Don't forget to check the weather reports, folks ... Seattle is having a little cold snap at the moment!

Another Update



Ralph Luker at Cliopatra has graciously made the call on the meeting place for us -- the registration desk at the Sheraton at around 5:30. And given us tell-tale clues for recognizing each other:

a) have extravagant academic hair;
b) are wearing a mouse pad instead of a name tag;
c) appear to be chanting "Sharon Howard is a goddess";
d) have a cup of coffee in one hand and a little stack of cookies in the other; or
e) are wearing pajamas instead of your usual conventioneering get-up


I will not be wearing pajamas, as I do not yet have tenure, but I will probably have a coffee cup of the large variety in my hand!

First Classes


First classes today went reasonably well, and I haven't lost any classes yet, now that I've got double-digit enrollment. We start on Magna Carta in the surveys tomorrow and I have to put together a background lecture on the French Revolution and Liberalism and Conservatism tomorrow. DInner Wednesday night with a friend coming in early for the conference! Woohoo!

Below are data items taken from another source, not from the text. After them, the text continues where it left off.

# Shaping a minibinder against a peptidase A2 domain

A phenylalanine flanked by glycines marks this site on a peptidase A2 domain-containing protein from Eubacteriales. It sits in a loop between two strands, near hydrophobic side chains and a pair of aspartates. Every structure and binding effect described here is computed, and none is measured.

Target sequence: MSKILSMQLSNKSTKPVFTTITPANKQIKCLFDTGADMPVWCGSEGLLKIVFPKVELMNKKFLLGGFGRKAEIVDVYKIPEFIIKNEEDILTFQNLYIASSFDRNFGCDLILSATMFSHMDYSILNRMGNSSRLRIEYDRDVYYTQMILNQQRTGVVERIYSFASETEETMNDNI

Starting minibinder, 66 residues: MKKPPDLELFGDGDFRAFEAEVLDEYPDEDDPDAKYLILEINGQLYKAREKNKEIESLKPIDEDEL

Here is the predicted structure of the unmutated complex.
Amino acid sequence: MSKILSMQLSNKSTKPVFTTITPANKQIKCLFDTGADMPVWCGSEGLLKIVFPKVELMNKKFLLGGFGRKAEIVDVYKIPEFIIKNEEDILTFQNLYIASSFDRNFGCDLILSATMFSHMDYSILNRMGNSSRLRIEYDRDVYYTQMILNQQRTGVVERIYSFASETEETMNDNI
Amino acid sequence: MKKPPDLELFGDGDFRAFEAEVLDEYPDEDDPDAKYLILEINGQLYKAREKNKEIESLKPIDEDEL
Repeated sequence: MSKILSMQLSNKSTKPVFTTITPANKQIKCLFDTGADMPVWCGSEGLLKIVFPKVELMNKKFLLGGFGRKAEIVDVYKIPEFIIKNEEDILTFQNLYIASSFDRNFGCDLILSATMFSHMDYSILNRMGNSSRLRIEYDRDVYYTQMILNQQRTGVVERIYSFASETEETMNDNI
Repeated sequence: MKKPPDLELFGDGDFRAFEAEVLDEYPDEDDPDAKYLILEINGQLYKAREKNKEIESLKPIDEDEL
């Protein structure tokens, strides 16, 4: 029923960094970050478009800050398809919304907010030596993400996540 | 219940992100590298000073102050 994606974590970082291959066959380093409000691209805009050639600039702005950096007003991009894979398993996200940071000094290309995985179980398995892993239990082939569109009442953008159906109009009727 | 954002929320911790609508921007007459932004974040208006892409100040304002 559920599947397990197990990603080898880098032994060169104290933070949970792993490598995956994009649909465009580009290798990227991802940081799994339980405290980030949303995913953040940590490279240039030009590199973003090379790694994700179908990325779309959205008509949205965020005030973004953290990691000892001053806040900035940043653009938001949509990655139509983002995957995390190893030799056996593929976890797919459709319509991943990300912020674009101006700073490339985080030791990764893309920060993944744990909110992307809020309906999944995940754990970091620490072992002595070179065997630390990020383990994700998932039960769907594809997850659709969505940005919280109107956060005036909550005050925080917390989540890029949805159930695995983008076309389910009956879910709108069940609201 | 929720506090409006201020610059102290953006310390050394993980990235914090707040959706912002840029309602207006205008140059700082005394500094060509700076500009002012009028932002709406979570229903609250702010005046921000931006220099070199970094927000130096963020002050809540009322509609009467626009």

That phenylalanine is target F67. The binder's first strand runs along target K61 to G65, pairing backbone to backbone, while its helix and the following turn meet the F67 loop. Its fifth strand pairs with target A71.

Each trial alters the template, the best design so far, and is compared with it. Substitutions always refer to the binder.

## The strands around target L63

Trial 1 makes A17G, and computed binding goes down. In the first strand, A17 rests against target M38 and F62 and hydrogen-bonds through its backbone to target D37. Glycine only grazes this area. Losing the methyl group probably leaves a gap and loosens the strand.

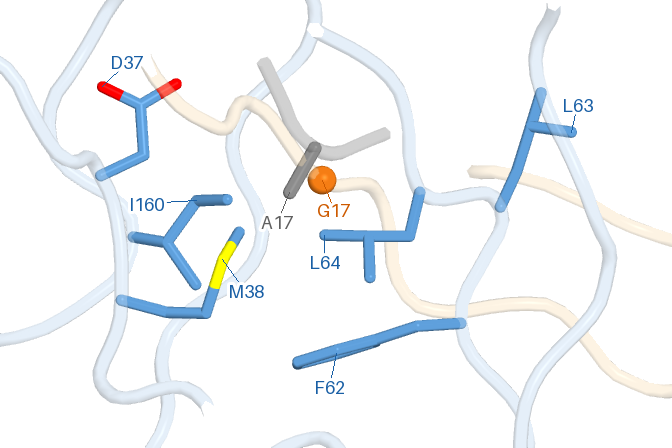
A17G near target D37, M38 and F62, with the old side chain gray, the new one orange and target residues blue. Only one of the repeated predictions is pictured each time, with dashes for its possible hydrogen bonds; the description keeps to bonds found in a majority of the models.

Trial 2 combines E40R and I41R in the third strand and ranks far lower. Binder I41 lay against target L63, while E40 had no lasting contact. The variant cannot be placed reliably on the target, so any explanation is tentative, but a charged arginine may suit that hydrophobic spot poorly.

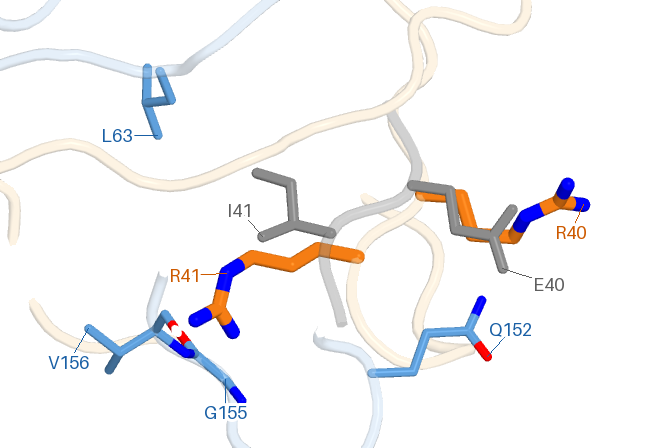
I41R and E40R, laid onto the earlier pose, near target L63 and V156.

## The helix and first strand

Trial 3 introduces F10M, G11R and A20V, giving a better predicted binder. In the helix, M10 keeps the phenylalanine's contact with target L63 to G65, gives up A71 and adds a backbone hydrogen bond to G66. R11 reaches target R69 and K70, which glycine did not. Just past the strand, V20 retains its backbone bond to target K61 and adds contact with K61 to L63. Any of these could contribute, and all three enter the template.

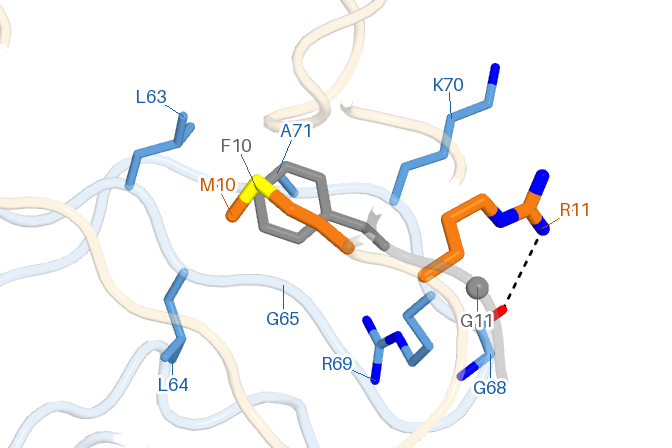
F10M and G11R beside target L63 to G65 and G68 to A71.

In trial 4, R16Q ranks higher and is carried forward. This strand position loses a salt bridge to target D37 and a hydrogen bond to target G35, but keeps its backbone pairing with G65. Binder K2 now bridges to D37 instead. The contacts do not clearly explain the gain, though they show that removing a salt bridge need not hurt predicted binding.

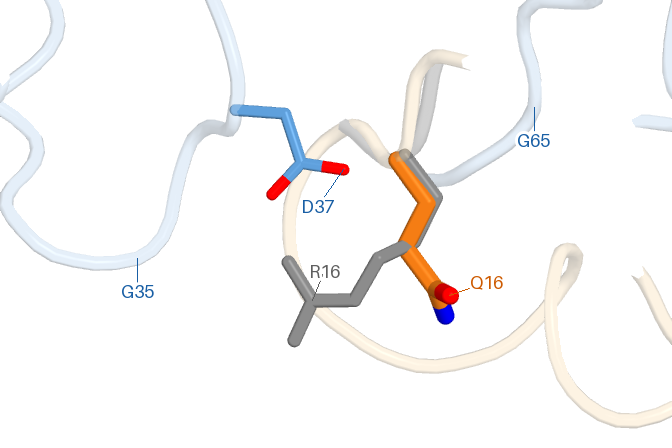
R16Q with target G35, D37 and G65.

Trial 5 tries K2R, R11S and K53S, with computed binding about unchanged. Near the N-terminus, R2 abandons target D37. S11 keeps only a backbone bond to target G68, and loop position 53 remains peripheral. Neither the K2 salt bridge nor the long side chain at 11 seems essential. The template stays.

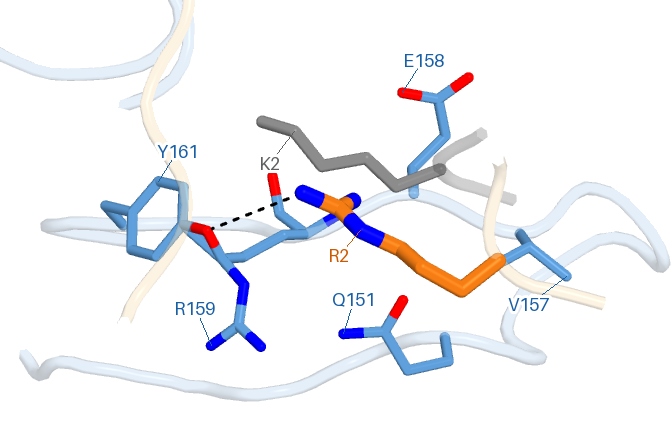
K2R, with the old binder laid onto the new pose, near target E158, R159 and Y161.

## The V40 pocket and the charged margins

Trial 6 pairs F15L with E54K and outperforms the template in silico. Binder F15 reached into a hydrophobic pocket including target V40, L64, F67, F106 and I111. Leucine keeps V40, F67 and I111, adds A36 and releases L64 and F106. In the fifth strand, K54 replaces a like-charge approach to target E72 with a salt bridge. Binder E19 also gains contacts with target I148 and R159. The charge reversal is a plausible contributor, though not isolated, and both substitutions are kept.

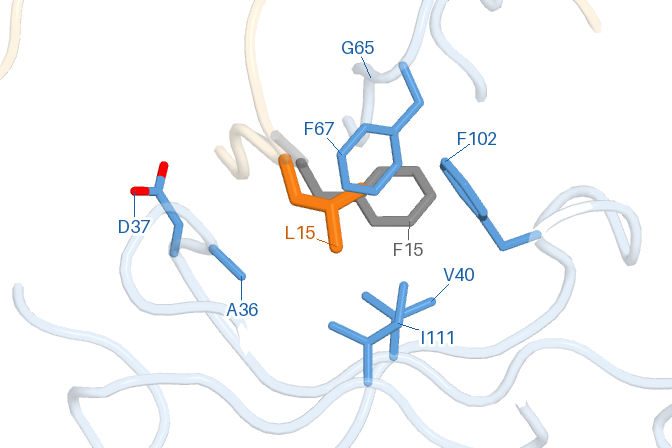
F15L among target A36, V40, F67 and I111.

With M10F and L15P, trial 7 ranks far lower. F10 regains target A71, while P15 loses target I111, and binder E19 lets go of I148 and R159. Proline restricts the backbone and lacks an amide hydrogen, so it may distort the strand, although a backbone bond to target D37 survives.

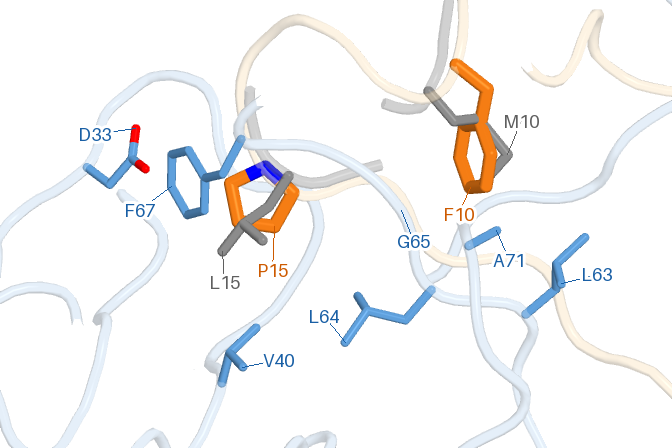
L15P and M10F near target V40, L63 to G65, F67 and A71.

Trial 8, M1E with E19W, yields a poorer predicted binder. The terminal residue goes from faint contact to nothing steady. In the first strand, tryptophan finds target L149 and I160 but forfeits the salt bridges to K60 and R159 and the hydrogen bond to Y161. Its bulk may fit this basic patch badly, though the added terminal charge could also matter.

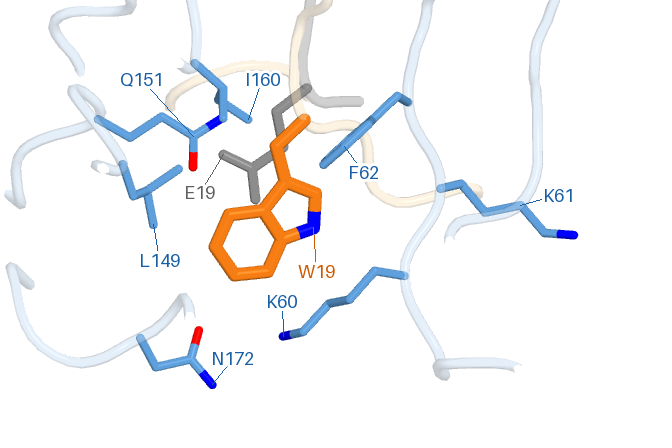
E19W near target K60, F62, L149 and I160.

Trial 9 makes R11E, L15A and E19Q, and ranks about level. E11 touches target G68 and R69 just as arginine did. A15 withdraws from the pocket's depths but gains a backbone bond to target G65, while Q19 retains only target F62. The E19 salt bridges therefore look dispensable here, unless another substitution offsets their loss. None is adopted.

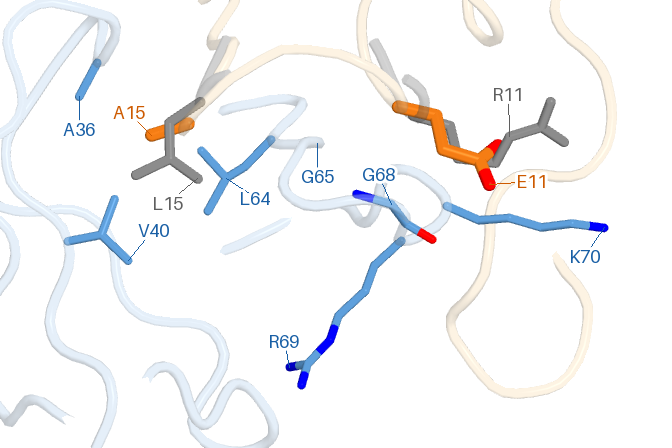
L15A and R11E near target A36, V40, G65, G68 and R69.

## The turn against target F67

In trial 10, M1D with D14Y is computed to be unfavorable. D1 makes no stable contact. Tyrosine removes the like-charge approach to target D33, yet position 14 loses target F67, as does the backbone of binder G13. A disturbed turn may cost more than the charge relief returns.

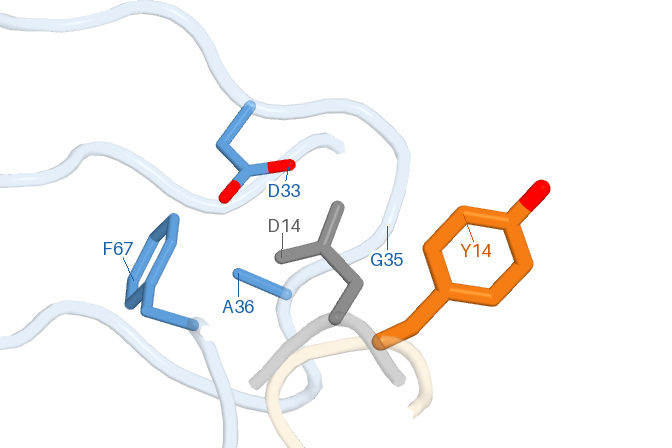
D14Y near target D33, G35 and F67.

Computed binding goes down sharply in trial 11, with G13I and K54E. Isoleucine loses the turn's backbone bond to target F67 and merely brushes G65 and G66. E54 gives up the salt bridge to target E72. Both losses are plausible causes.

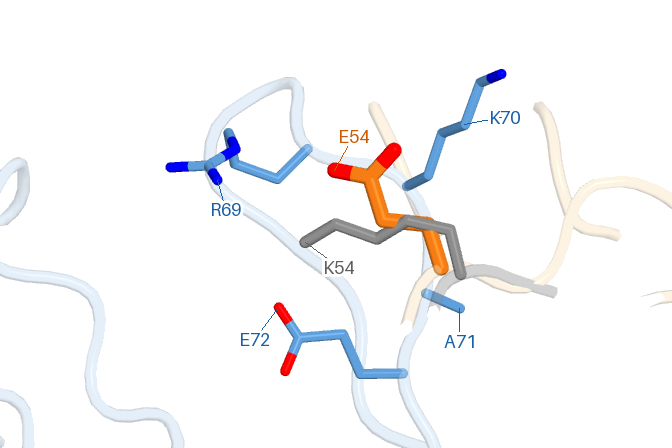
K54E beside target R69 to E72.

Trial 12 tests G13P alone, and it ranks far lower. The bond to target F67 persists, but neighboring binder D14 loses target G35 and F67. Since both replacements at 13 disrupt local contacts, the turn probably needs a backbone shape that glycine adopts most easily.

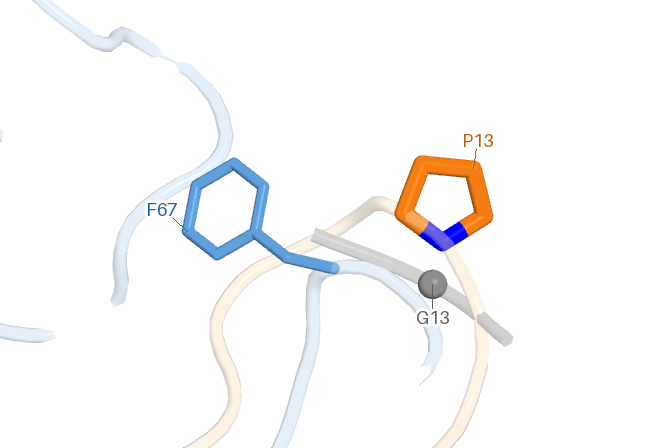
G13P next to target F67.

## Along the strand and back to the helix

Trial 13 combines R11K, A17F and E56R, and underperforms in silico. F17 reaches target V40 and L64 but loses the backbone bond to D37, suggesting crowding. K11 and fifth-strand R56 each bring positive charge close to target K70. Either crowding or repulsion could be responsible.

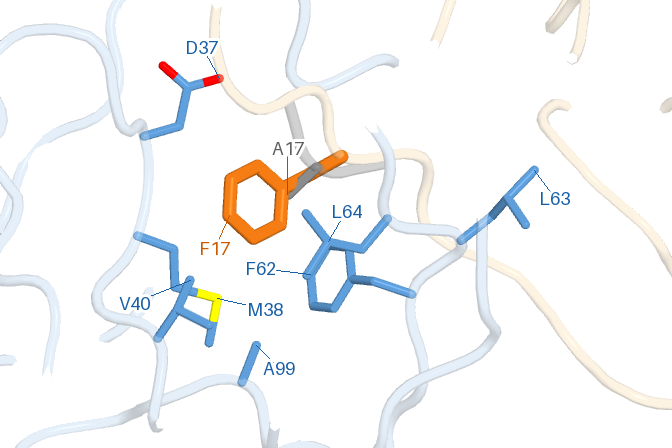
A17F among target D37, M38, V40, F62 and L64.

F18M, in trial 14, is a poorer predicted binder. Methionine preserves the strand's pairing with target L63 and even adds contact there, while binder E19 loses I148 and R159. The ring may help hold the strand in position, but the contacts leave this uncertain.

Saturday, January 01, 2005

Info for the Blogfest

Info for the Blogfest


 Posted by Hello


ADM in spirit. The hair and the face are actually similar, but I'm built more like a middle-aged academic-type. I'm also for some reason on a total Tom Jones thing these days. I think it's the New Year's Party spirit. Last week it was ABBA, and day before yesterday, Leonard Cohen covers ... Go Figure! Happy New Year's, Everybody!!

Blogfest Update


So far, we have two votes for the Fish House and one for the Elephant and Castle. I'm going to call both tomorrow (or maybe today) and check on reserving tables for Friday evening. 5:30 puts us across from the 2-year and Grad Student receptions, though. Is that a problem for anyone?